Large-format analogue photography/silver gelatin prints / 5 in a series of 18 – Patagonian landforms in Argentina and Chile.
This work reflects the romantic notions of the pictorial movement in photography. It references the F64 club and the work of Ansel Adams, as well as the sublime nature of landscape painting and photo-realist charcoal drawings created from photographic images.
The sculptural nature of these landforms is heightened by the ambiguous scale within their environmental context, only evidenced by the subtle juxtaposition of nondescript vegetation.

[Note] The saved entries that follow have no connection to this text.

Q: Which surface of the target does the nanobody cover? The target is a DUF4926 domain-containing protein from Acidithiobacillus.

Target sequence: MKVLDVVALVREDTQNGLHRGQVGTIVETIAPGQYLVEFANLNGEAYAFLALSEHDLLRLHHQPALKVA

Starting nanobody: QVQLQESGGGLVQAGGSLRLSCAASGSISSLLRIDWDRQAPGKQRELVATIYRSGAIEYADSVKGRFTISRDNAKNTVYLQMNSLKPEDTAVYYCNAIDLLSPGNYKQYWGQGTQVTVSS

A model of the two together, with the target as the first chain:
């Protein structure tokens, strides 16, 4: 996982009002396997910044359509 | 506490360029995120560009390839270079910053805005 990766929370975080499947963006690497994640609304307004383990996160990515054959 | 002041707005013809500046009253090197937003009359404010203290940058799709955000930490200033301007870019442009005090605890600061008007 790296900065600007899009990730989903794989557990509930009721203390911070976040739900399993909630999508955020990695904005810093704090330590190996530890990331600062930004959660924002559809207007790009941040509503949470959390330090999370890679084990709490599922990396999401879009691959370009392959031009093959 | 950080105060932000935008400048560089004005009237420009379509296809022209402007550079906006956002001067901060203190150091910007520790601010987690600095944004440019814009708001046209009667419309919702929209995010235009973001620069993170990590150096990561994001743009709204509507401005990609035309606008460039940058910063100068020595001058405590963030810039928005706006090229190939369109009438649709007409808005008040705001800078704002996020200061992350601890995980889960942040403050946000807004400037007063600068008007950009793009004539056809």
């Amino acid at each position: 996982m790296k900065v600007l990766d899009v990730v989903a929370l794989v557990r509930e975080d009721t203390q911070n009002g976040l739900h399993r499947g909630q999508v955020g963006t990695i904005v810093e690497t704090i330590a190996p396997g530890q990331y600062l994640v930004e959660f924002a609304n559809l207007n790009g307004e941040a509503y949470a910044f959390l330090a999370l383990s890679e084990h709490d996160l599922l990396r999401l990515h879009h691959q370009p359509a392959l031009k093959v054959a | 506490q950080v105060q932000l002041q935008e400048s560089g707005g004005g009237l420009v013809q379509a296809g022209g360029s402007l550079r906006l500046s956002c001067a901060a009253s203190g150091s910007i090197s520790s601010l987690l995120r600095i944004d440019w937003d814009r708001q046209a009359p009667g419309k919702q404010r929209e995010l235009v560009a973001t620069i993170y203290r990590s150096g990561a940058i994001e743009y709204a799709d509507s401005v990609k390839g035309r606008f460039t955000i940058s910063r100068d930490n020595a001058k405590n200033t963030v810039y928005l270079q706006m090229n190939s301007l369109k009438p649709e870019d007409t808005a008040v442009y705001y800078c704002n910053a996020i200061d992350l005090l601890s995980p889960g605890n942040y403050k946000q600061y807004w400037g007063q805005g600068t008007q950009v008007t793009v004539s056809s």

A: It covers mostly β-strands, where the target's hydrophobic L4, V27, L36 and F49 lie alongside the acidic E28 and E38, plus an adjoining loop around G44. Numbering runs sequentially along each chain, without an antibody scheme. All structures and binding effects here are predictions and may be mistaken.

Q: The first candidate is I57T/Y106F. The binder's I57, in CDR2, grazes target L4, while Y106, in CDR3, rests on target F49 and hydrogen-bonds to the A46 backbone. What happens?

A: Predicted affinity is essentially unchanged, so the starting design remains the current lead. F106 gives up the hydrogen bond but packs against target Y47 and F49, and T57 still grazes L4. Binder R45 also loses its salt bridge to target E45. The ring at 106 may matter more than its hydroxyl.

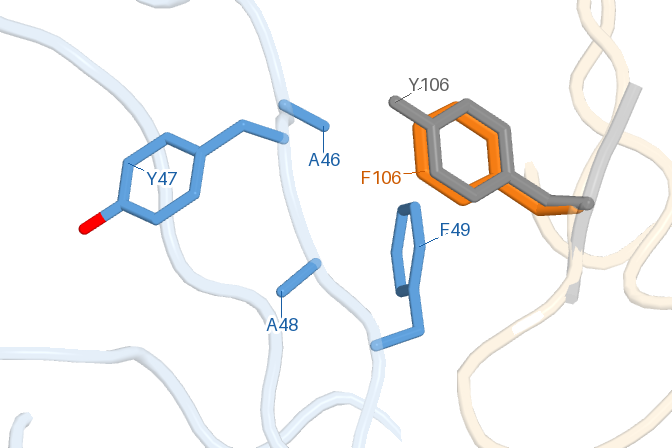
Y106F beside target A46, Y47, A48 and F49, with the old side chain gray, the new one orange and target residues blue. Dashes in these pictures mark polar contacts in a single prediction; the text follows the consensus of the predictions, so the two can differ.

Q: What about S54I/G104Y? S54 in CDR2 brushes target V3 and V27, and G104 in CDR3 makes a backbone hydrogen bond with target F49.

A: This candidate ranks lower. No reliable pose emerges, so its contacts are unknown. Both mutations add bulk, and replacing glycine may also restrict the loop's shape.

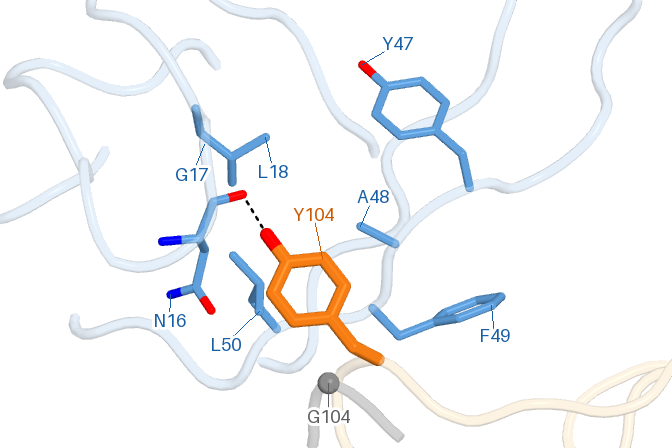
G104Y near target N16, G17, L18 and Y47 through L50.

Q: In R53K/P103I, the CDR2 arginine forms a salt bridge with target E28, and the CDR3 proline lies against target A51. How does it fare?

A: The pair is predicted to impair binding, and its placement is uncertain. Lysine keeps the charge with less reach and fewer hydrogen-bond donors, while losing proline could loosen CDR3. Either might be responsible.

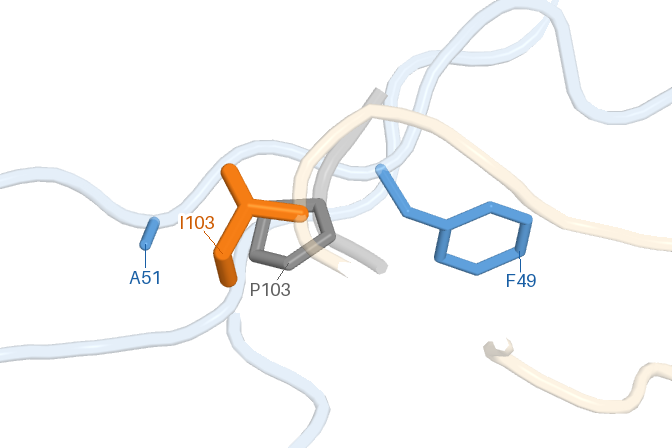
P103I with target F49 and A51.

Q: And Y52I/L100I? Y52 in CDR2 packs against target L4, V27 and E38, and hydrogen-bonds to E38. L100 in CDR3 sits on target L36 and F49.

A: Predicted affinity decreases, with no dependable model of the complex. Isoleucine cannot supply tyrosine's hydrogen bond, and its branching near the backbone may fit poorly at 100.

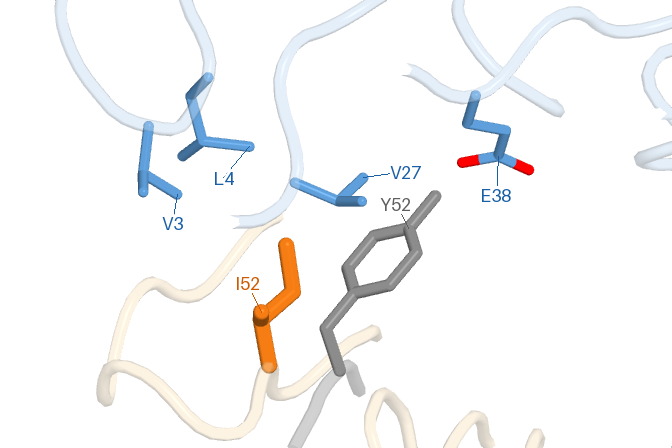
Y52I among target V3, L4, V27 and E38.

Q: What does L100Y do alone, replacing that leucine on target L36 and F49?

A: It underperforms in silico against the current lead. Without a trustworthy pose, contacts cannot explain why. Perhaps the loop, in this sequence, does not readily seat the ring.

Glaciar Upsala / Austral Andes, Argentine Patagonia / silver gelatin print 100 × 127 cm. The brittle top layer or 'fracture zone' of the glacier moves as a single piece over the lower, more plastic flow, deforming it under pressure. The terminal moraine, at the base of the glacier, is formed by the deposition of glacial material and left exposed as the glacier retreats.
Stromatolite / Chilean Patagonia / silver gelatin print 150 × 124 cm. Formed by the sedimentary layering of microorganisms. Early microbial stromatolites date to 2.724 billion years ago, and recently discovered stromatolites extend as far back as 3.450 billion years.

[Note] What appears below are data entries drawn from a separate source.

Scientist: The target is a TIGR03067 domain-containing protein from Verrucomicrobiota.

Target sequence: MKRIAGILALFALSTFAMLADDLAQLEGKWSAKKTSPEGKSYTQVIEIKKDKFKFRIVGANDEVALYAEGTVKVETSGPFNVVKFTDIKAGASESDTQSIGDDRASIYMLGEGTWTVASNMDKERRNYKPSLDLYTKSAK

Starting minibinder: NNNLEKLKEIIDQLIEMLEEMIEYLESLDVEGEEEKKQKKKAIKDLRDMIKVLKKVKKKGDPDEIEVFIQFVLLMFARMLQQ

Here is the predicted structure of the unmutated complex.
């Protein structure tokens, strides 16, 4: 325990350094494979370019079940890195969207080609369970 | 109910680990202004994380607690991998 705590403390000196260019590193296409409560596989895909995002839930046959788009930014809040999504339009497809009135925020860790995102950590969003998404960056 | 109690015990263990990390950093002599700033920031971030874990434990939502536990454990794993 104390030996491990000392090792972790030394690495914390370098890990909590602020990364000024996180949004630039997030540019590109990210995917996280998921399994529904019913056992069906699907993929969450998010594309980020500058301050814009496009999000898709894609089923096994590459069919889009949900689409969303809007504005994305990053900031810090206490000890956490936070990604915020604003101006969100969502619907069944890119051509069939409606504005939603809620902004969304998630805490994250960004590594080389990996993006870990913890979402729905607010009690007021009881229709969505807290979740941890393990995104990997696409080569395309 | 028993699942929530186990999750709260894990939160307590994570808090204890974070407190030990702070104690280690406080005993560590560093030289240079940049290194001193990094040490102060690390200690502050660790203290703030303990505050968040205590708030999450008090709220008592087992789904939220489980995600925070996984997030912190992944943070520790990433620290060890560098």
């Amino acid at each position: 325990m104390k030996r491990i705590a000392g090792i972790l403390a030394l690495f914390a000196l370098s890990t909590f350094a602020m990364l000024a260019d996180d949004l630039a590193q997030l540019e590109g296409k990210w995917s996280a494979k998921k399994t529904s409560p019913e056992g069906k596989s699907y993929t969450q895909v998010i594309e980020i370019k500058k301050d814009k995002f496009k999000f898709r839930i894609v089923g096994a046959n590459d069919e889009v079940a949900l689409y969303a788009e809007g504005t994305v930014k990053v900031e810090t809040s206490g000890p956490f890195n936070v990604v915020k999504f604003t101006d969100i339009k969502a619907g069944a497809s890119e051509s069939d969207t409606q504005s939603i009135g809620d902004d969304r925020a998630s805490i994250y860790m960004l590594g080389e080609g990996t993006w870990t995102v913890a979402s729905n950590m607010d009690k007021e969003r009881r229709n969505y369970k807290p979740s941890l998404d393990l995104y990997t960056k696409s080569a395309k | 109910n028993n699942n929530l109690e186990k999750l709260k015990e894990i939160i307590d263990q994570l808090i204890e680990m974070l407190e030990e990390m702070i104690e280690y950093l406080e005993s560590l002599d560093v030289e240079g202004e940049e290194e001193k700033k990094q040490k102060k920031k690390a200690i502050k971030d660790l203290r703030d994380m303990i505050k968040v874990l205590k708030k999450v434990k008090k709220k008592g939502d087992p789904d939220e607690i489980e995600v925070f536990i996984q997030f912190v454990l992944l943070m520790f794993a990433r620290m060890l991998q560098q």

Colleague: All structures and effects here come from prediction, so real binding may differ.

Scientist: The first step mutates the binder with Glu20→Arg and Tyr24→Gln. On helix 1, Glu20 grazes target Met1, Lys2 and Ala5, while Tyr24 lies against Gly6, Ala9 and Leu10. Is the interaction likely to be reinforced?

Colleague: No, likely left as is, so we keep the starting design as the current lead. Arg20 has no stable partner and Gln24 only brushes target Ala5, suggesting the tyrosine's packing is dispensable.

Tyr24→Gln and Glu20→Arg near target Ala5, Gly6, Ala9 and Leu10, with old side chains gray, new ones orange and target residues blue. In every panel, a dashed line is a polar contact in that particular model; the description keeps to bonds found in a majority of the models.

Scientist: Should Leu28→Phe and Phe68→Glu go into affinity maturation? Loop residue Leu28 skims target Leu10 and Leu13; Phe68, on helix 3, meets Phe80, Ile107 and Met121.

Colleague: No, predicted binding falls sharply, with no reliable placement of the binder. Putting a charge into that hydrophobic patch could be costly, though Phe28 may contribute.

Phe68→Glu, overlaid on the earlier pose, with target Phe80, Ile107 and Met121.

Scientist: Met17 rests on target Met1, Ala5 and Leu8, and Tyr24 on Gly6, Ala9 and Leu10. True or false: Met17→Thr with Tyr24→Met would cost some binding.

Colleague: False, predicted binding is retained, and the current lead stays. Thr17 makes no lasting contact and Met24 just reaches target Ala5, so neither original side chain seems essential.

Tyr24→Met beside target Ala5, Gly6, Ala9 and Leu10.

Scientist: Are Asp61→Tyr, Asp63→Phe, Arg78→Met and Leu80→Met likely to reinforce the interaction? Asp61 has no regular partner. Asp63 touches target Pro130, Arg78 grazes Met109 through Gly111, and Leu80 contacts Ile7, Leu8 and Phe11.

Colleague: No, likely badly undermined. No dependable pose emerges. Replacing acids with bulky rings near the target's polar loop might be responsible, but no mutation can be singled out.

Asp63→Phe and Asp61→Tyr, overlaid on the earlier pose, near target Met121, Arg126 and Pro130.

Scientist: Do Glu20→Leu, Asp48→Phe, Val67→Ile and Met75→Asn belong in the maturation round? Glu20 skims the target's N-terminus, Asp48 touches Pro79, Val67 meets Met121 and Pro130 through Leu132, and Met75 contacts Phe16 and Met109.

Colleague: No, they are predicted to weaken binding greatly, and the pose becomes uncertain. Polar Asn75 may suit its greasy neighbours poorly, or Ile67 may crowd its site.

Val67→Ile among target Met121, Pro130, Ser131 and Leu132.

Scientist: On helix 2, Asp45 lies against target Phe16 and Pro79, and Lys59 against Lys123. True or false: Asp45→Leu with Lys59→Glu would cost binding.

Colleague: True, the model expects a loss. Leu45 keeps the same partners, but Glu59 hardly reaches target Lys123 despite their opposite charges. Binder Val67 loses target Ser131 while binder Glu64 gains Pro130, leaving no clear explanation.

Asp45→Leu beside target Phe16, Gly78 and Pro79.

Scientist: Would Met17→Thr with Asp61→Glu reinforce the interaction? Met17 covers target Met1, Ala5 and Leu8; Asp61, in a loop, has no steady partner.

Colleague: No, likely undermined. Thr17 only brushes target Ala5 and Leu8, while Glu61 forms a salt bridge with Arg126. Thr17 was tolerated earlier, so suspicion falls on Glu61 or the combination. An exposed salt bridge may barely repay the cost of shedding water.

Tres Cruces diptych/silver gelatin prints 160 × 404 cm. Landforms situated in the Quebrada de Humahuaca 'cracked mountain range' of the Andes in northern Argentina.
Los Castillos / triptych/silver gelatin prints, 65 x 251 cm. It was created as a result of the tectonic shifts of the oceanic crust of the South American Plate, which drove it upwards and out of the ground. As precipitation is sporadic and accompanied by severe temperature oscillations, the cracking at the rock surfaces of this site is exacerbated. The valley's history is culturally rich, with 10,000 years of inhabitants. It served as a caravan route to the Inca Empire in the 15th Century, a passage from Peru to Argentina and Chile for Spanish imperialists, and the setting for many battles of the Spanish War of Independence. The Rio Grande roars by its base in the winter, and the riverbed, dry in summer, facilitates the whiplashing winds with sandy ammunition to carve fissures into its faces.
La Sophia / triptych/silver gelatin prints 90 × 285cm: Torres del Paine, Chilean Patagonia. Exposed granite contrasts with the remnants of the landform's eroded sedimentary stratum.